The exploitation of salt in the Aveiro region dates back to a time before the existence of the very Ria de Aveiro.
The first written document about the salty Aveiro predates the founding of the nation.
The instability of the bar (isolation from the sea) was a decisive factor in the variation, over the centuries, and the number of salt production, which resulted in periods of decline, interspersed with periods much for their production, as was the case in 1572 that, given the favorable situation of the state bar, and the high index progressive commercial and maritime Aveiro became one of the best ports of Portugal, with a large increase in the sale of salt and fishing in the Cod.

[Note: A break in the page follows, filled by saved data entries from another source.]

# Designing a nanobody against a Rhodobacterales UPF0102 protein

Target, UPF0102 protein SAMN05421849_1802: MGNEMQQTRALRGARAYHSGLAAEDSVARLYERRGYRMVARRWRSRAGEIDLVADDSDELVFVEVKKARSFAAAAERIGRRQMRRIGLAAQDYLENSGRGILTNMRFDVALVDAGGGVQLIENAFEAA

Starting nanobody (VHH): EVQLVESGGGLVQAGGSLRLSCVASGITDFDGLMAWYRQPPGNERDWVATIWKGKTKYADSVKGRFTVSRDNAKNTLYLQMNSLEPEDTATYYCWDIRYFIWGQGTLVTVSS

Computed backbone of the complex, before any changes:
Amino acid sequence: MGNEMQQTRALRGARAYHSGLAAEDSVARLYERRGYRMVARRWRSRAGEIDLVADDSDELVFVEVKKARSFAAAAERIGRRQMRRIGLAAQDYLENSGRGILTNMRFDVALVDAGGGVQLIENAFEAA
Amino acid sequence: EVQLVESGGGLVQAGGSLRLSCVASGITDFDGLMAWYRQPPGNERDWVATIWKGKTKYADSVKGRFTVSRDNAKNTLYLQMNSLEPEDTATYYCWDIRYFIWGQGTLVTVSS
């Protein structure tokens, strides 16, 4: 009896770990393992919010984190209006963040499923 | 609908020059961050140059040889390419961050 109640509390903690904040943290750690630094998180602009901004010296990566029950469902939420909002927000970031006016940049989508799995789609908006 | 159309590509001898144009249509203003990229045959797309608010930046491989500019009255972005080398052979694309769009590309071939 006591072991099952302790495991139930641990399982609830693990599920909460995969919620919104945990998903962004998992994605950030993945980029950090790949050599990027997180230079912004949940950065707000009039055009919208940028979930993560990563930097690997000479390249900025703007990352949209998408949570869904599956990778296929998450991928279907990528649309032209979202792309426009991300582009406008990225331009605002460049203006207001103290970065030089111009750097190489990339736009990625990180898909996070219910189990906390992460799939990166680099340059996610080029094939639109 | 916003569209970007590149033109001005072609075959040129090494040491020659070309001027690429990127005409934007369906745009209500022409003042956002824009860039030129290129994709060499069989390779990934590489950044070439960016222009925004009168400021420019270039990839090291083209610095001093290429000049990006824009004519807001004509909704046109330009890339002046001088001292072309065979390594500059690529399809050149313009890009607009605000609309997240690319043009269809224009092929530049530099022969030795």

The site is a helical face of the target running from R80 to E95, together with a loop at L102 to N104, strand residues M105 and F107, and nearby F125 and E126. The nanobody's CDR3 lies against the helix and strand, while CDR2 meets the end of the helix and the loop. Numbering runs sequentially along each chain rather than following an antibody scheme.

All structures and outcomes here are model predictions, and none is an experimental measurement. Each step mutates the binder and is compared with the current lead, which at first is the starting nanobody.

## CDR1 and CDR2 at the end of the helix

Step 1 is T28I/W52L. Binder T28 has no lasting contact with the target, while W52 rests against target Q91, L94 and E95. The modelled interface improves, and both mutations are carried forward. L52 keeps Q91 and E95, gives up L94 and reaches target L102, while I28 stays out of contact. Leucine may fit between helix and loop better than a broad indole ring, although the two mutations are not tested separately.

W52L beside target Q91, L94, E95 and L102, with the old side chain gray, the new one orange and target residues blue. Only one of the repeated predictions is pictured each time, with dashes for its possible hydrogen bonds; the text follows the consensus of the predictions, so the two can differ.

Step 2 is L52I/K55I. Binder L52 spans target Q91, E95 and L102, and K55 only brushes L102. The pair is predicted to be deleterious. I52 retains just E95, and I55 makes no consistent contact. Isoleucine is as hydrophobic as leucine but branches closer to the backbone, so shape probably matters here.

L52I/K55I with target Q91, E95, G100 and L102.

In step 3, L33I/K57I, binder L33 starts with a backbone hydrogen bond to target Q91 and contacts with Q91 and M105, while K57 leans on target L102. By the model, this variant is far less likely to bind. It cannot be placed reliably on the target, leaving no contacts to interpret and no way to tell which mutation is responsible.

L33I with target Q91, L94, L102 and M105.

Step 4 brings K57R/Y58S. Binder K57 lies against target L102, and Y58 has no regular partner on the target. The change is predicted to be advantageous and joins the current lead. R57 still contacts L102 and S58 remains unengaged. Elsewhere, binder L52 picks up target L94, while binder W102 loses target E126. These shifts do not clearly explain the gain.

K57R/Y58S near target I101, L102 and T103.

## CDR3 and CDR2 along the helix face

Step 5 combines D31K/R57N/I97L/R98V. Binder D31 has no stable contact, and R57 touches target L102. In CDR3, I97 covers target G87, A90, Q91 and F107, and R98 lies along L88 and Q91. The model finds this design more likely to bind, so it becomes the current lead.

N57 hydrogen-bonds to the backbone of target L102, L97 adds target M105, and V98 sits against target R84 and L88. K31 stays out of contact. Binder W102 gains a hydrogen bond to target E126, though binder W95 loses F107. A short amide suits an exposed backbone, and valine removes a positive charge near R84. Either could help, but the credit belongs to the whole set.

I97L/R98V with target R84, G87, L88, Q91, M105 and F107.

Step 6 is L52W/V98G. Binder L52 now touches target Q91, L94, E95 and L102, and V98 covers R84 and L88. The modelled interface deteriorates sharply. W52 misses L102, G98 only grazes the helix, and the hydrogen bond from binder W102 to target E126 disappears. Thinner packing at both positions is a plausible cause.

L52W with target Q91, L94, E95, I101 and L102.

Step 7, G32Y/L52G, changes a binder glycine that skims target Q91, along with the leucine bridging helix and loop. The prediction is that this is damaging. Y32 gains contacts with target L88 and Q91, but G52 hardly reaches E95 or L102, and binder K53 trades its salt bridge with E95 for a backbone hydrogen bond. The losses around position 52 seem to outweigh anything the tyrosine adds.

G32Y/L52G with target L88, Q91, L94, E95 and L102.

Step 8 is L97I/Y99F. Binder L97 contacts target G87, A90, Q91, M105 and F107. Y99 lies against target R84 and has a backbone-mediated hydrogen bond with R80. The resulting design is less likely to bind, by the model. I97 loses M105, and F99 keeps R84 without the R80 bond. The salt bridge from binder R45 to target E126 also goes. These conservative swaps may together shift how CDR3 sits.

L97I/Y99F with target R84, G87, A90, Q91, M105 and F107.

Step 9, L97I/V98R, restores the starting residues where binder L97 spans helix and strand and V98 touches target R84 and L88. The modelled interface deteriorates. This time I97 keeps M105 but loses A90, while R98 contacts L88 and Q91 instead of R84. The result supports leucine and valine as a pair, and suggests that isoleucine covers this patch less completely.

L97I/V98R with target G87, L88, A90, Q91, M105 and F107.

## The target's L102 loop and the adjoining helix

In 1808 finally opened the new bar (artificial system that allows entry of sea water), because of exceptional importance for the future of Aveiro and your entire region.

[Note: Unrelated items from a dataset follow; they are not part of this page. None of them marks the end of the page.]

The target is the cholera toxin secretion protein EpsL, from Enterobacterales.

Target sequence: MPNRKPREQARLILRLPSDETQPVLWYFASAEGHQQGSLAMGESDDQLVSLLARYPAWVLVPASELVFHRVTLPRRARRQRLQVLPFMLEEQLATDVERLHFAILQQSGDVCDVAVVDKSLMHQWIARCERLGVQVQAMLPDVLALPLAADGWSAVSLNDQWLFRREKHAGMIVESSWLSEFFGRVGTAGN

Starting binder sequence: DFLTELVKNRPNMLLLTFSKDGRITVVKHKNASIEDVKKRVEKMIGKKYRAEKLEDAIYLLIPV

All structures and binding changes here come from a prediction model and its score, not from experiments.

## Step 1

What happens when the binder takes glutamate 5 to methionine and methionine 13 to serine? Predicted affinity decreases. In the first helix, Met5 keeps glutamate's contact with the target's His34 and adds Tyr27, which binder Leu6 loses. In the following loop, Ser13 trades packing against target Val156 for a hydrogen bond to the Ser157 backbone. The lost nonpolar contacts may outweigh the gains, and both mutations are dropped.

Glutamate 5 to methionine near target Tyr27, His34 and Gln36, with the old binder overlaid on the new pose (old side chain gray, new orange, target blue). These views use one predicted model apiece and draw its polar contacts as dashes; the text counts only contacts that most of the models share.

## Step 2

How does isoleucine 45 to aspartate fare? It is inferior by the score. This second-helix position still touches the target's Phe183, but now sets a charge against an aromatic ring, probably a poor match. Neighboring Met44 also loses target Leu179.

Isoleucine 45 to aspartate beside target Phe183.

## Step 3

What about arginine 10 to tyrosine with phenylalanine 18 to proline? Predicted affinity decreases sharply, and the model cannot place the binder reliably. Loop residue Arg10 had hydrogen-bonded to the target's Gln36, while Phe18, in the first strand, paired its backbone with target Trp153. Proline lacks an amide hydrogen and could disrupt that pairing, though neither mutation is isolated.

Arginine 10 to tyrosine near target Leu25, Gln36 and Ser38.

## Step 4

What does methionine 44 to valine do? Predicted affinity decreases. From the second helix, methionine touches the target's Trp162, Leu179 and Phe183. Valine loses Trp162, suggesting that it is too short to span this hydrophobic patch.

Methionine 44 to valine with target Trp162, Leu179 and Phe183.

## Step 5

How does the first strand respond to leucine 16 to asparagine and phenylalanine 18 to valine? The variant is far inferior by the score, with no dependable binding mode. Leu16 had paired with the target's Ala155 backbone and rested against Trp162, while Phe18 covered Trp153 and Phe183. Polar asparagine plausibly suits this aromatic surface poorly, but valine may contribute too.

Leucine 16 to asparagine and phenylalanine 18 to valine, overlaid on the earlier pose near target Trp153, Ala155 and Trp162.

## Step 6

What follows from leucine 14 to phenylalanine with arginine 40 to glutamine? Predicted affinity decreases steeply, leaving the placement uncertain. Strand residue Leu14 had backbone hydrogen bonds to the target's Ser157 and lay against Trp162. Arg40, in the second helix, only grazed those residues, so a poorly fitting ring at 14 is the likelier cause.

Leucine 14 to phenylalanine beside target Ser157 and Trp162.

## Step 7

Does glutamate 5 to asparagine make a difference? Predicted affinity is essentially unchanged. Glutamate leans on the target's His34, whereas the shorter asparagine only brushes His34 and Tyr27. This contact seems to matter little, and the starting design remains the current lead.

Morphologically, the Ria de Aveiro is a lagoon system. In this system fall into the marshes that border the islands where are the salinas. In recent decades the marsh including decreased significantly due to port construction.
In the water column inhabits a diverse set of beings. Besides bacteria and algae, we still have a number of organisms such as molluscs, crabs, worms, fish, etc..
The saline integrate a more or less complex of ditches, canals, tanks and ponds and evaporation ponds separated by dikes, embankments and marachas colonized by typical vegetation of the marshes. The saline, although an artificial habitat, are of great value to waterfowl, allowing a remarkable balance between economic use of a resource and conservation of natural values. When landscape value of salt should be added the fact that they are true sanctuaries of biodiversity mercy of differences in salinity, depth and vegetation that are inside it, allowing coexistence in a relatively confined area, a wide variety of organisms. For birds, the salt still have the attraction not to suffer the influence of the daily tidal cycle, maintaining a reduced height of water, thus offering them conditions for food and shelter particularly advantageous. Of the 30 bird species in Ria de Aveiro, 2 almost exclusively use the salt, nesting in them.
The Northwest city, are situated navies of Aveiro. In the 60s, was the second district with more salt (270), the first being the Sado estuary (300). Of these, only 49 were in full swing in 1994, many of them under the lease. Currently, only 10 are working, and the Navy Island Puxadoiros which alone continues to salt according to traditional methods and that has certificate.
The harvest season begins in March with the preparation of marine extraction elapsing since the end of spring until September / October, when the first rains begin and is needed to cover the mounds of salt that have accumulated over production period. The extraction process is, even today, totally handmade.
The life of the man who makes the navy - the Marnoto - is tough and their lack of technical instruction is balanced by its broad and traditional experience. The tools which are secular use, the work rudimentary and primitive.